Adquirió un antiguo “manoir” de tamaño mediano, en realidad un viejo molino hidráulico que había funcionado con aspas, movidas por una corriente cercana. Ahora, un cristal circular reemplazaba al molino, por donde el agua fluía suavemente. La edificación, de estilo normando, tenía un techo que recordaba un barco invertido, con vigas gruesas y dos pisos; el segundo, abierto al salón, permitía observarlo desde una baranda de madera.

Neruda decoró la casa al más puro estilo de sus residencias: muebles macizos, una mesa redonda, tapices, grabados, mascarones de proa, botellas, libros, y su famosa colección de caracolas. Junto al muro perimetral, instaló un bar decorado con un enorme caballo pintado de verde. Lo bautizó “La Manquel”, un nombre con sabor chileno.

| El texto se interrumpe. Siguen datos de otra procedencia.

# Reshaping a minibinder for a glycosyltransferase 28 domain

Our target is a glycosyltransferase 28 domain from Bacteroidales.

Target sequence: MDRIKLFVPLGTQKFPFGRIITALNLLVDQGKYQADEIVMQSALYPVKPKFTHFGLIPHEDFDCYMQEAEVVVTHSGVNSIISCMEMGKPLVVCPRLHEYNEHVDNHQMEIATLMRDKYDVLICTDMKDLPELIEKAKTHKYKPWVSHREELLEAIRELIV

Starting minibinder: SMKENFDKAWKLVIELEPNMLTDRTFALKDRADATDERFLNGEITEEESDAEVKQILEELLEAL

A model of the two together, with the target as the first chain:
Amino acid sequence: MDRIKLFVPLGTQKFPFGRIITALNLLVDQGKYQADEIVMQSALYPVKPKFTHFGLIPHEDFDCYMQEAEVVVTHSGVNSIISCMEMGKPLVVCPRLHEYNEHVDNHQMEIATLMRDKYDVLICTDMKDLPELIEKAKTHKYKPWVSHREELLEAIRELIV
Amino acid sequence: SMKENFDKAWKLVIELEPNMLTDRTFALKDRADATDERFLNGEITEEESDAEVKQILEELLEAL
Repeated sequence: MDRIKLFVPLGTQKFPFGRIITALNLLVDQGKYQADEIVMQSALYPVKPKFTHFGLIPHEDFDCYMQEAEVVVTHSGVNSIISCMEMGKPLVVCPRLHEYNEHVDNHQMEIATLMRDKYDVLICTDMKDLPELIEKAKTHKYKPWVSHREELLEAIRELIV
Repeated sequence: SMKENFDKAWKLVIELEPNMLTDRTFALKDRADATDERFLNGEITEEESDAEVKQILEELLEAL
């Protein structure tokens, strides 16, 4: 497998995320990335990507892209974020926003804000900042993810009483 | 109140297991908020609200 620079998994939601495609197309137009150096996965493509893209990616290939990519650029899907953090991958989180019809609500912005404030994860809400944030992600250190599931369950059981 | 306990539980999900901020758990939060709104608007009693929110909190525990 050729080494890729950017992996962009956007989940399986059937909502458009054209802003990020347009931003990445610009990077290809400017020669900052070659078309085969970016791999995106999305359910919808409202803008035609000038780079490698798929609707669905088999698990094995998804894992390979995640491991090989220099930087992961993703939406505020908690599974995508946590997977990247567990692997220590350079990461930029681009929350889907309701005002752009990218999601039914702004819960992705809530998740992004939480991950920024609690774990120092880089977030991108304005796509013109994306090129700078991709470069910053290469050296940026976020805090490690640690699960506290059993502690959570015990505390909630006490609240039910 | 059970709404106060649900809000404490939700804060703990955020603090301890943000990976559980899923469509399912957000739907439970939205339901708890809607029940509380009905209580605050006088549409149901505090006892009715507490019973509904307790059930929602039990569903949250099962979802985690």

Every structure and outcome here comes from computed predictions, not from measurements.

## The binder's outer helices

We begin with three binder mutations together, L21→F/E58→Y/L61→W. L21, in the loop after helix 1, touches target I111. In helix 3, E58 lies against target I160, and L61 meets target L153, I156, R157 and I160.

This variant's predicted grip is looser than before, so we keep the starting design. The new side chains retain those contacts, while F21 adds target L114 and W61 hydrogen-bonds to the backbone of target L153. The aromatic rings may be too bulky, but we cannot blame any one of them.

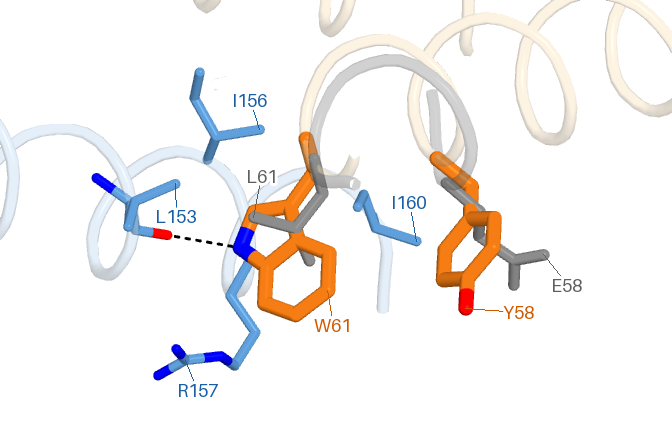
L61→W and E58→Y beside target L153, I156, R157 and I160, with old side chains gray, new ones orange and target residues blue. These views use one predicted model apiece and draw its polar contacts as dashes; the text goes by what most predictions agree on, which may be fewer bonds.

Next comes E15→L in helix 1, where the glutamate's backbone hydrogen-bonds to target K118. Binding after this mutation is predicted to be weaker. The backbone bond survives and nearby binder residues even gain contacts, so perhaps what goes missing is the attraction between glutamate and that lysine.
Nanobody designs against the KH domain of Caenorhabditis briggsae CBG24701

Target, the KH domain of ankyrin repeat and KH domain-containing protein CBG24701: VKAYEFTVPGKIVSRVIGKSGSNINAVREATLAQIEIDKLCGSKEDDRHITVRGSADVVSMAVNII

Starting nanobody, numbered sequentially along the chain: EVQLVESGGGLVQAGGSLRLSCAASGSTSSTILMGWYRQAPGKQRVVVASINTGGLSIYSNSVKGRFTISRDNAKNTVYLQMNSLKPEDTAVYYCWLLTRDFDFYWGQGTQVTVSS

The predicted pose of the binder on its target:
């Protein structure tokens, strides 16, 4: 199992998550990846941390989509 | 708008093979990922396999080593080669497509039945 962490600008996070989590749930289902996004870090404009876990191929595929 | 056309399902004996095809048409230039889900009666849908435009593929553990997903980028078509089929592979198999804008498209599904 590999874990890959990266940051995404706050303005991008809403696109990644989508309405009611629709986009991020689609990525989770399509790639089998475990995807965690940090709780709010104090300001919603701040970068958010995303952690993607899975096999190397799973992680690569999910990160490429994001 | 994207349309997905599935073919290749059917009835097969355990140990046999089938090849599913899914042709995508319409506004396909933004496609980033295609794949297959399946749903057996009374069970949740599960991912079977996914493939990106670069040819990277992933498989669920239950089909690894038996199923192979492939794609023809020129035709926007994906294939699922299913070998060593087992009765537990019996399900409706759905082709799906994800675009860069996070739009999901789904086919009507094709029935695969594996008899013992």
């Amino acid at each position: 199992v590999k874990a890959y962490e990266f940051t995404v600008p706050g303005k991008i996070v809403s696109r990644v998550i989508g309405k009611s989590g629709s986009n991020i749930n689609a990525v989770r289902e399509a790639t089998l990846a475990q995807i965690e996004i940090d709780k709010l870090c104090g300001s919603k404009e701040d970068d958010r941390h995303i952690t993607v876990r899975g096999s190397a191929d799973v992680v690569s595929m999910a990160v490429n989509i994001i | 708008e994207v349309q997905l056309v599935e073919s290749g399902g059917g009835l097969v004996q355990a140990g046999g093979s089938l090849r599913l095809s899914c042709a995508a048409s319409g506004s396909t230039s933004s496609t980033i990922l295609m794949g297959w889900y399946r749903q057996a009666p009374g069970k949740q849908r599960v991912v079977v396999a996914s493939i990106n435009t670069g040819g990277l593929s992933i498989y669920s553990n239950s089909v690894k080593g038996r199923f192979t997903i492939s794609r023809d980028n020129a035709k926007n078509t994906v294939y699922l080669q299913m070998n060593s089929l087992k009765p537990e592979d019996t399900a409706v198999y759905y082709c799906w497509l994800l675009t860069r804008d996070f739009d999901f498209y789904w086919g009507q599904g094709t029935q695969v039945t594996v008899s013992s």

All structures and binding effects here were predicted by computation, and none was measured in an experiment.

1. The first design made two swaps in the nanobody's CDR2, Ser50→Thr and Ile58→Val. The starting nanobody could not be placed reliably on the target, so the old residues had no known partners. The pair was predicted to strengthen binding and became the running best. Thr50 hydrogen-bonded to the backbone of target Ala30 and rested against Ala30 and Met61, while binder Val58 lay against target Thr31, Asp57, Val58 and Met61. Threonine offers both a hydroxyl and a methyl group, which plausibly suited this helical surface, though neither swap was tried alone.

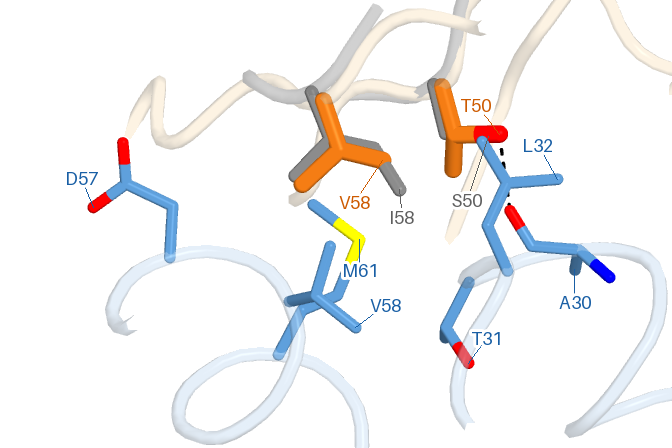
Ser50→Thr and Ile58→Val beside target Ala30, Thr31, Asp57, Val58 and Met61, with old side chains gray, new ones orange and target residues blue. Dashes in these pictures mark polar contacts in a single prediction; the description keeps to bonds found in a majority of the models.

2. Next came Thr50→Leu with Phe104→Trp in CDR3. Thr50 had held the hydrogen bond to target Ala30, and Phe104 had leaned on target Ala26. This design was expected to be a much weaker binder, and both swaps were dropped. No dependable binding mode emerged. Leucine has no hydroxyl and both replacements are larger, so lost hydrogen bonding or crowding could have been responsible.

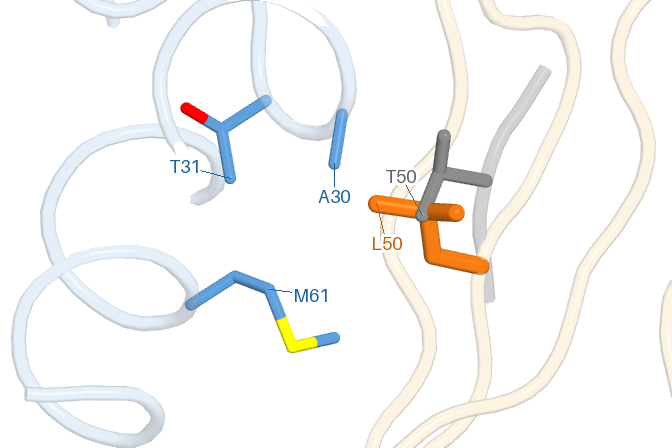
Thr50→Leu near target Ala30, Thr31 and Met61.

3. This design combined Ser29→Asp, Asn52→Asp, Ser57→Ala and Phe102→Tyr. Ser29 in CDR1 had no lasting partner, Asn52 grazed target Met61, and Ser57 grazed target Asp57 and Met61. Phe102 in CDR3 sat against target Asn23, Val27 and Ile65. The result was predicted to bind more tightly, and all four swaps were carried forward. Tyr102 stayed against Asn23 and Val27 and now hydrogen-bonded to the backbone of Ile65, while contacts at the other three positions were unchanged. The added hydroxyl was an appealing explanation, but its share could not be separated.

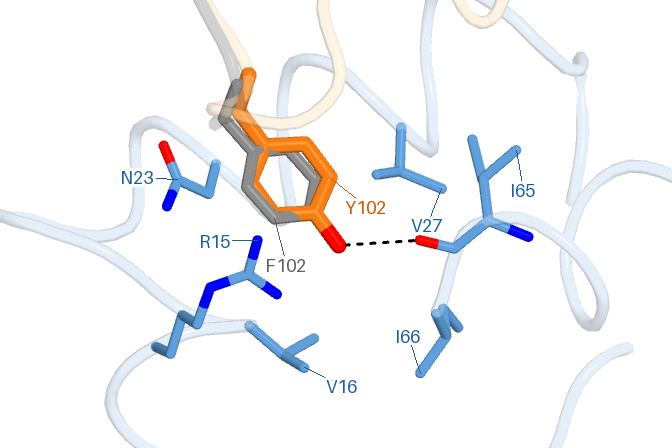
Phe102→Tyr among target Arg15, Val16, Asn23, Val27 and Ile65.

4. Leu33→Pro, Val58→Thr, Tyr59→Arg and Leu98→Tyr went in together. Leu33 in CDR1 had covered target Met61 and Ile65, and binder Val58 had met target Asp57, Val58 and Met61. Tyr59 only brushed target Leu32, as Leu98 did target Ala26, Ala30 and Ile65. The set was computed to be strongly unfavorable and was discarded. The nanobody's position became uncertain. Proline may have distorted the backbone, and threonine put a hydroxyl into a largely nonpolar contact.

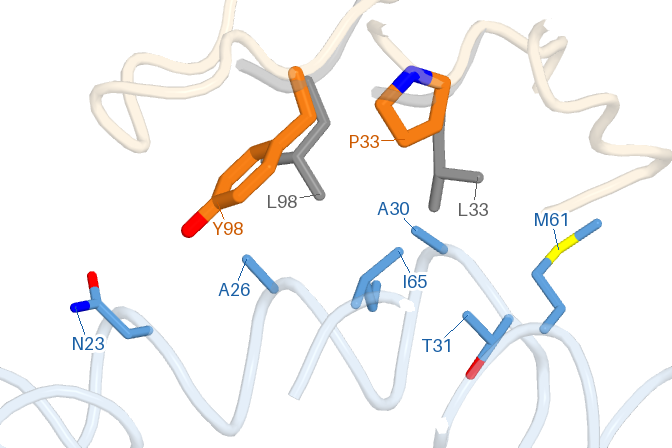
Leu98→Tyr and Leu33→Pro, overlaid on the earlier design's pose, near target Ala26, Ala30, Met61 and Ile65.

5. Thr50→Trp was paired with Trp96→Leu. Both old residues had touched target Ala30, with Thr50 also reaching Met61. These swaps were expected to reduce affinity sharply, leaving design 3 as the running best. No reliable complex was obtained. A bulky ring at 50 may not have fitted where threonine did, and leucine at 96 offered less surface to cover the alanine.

Sin embargo, una feroz polémica estalló. Críticas de todos lados llovieron sobre él: lo llamaron comunista aburguesado, lo acusaron de despilfarrar el premio y de desatender su trabajo. La más punzante de todas: “se había comprado un castillo”. Incluso, algunos medios publicaron fotos de la supuesta propiedad. El canciller Clodomiro Almeyda desmintió todo tajantemente, pero la controversia no se apagaba.

Pablo está loco, ¿qué diré ahora?

Almeyda viajó a París para tratar temas de la deuda externa. Durante el fin de semana, Neruda lo invitó a almorzar en su “castillo”. Con una risa nerviosa, Almeyda comentó, “las bromas de Pablo”.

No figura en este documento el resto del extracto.